The radius of the first Bohr orbit for hydrogen is $0.53 \ \mathring{A}$. The radius of the third Bohr orbit would be .............. $\mathring{A}$.

The binding energy of an $e^-$ in the ground state of a hydrogen atom is $13.6 \ eV$. The energy required to remove an electron from the ground state of a $He^+$ ion is:

The energy required (in $eV$) to excite an electron of $H$-atom from the ground state to the third excited state is

The wavelength of the first line of the Balmer series is $656 \ nm$. Calculate the wavelength of the second line of this series. (Note: First line means $n=3 \to n=2$ and second line means $n=4 \to n=2$)

$A$ source of monochromatic radiation of wavelength $400 \, nm$ provides $1000 \, J$ of energy in $10 \, seconds$. When this radiation falls on the surface of sodium,$x \times 10^{20}$ electrons are ejected per second.

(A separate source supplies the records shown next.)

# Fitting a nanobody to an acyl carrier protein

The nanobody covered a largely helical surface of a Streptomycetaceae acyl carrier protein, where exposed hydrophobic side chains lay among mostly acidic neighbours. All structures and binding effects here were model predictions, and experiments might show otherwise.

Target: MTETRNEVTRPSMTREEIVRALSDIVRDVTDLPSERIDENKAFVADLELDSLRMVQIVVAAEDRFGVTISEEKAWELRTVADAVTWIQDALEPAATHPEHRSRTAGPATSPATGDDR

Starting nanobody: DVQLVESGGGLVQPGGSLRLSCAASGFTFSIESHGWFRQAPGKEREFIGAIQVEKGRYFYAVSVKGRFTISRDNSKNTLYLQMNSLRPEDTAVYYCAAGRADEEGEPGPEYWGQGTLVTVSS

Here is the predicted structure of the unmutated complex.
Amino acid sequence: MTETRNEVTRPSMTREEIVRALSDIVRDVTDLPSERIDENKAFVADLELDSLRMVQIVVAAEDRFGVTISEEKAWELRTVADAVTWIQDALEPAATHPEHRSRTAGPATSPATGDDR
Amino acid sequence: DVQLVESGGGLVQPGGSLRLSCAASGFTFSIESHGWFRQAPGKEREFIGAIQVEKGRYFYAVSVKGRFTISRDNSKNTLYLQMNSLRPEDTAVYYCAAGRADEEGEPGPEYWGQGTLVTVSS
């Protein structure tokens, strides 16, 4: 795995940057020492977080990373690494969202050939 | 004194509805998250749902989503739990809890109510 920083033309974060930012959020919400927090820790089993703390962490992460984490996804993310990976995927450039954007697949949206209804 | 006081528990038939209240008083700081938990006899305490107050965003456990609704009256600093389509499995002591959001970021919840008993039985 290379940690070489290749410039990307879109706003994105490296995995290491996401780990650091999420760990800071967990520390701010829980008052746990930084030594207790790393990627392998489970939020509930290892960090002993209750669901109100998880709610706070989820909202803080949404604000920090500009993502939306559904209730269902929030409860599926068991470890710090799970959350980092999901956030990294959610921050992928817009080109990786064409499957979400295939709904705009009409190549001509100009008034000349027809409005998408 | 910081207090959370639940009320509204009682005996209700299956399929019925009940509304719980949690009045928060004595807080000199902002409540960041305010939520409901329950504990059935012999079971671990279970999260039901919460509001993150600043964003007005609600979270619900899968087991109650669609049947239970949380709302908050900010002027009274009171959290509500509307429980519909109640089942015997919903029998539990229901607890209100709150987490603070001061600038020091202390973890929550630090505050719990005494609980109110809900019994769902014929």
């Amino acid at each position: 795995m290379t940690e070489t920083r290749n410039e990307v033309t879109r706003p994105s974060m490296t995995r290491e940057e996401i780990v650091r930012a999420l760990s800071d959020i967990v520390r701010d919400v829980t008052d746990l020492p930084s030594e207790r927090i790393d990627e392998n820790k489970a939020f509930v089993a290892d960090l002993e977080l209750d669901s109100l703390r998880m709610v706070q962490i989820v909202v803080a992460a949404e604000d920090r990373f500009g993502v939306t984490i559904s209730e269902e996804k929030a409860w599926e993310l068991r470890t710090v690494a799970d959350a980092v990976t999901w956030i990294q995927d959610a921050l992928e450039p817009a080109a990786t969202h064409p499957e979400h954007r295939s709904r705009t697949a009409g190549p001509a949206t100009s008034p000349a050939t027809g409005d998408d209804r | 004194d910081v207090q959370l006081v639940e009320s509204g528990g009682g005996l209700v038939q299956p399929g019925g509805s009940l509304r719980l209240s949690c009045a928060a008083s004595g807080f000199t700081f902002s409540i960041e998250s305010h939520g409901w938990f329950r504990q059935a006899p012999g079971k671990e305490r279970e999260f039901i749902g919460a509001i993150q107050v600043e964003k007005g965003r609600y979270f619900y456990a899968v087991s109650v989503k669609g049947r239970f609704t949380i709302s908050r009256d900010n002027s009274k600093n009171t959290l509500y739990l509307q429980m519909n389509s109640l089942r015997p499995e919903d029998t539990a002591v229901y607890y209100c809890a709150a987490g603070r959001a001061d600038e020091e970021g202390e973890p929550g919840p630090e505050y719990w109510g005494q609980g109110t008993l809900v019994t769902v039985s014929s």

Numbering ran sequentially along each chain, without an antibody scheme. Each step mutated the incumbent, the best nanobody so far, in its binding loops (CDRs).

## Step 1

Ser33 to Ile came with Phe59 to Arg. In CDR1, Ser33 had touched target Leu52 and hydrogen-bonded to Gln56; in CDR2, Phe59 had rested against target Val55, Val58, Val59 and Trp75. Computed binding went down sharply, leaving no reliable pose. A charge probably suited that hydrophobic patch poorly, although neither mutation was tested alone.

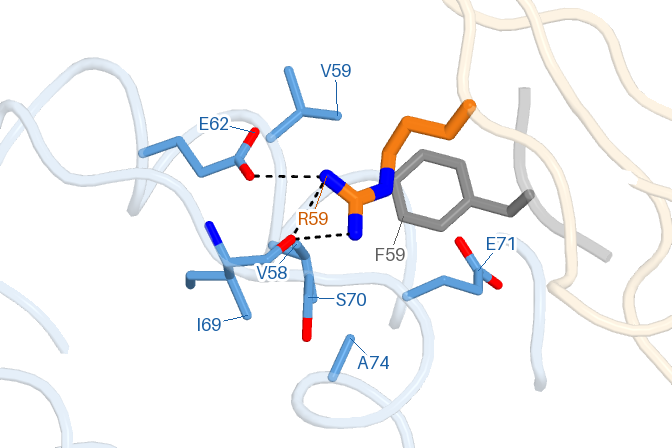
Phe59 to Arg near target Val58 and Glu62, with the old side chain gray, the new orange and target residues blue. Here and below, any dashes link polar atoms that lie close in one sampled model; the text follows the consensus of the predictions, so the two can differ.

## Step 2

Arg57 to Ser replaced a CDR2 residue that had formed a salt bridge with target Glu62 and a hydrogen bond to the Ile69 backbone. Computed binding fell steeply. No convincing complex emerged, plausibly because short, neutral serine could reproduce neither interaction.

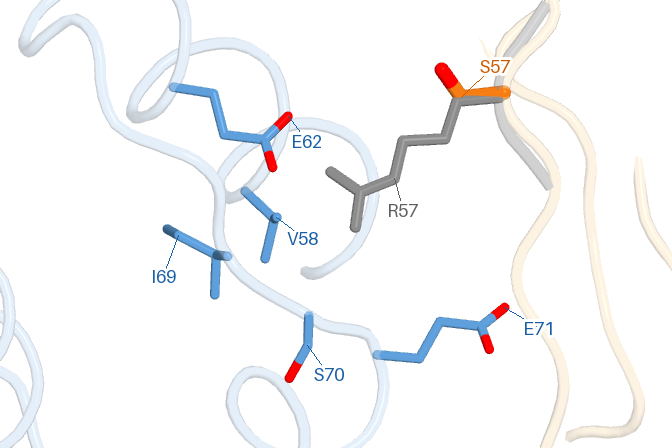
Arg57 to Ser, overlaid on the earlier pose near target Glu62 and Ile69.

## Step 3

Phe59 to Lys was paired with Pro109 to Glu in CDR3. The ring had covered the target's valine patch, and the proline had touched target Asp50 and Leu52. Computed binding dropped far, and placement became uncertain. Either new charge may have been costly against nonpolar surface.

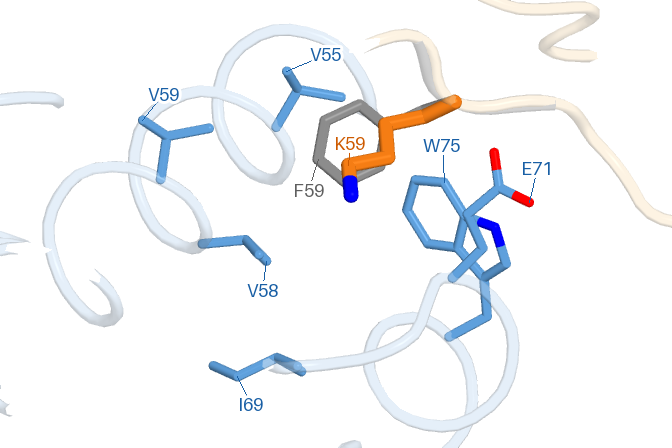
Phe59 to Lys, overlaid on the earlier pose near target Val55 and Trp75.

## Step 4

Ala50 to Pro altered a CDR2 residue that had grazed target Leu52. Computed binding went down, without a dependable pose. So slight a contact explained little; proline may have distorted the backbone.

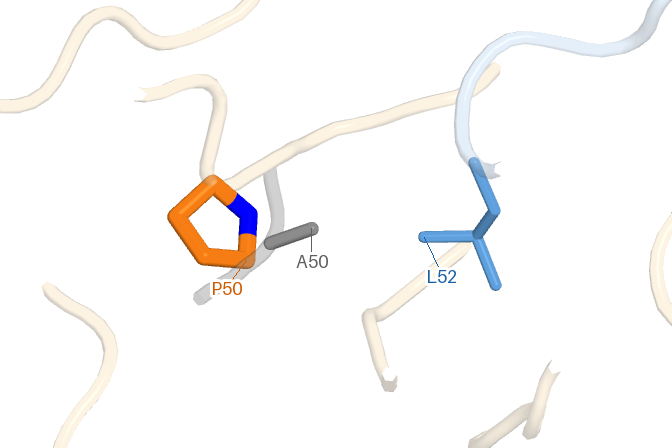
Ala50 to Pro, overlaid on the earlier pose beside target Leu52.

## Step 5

Assume that wavelength $400 \, nm$ is sufficient for ejection of electrons from the surface of sodium metal. The value of $x$ is $......$. (Nearest integer) $(h = 6.626 \times 10^{-34} \, Js)$

The wavenumber of the first line $(n_2=3)$ in the Balmer series of hydrogen is $\bar{\nu}_1 \ cm^{-1}$. What is the wavenumber (in $cm^{-1}$) of the second line $(n_2=4)$ in the Balmer series of $He^{+}$?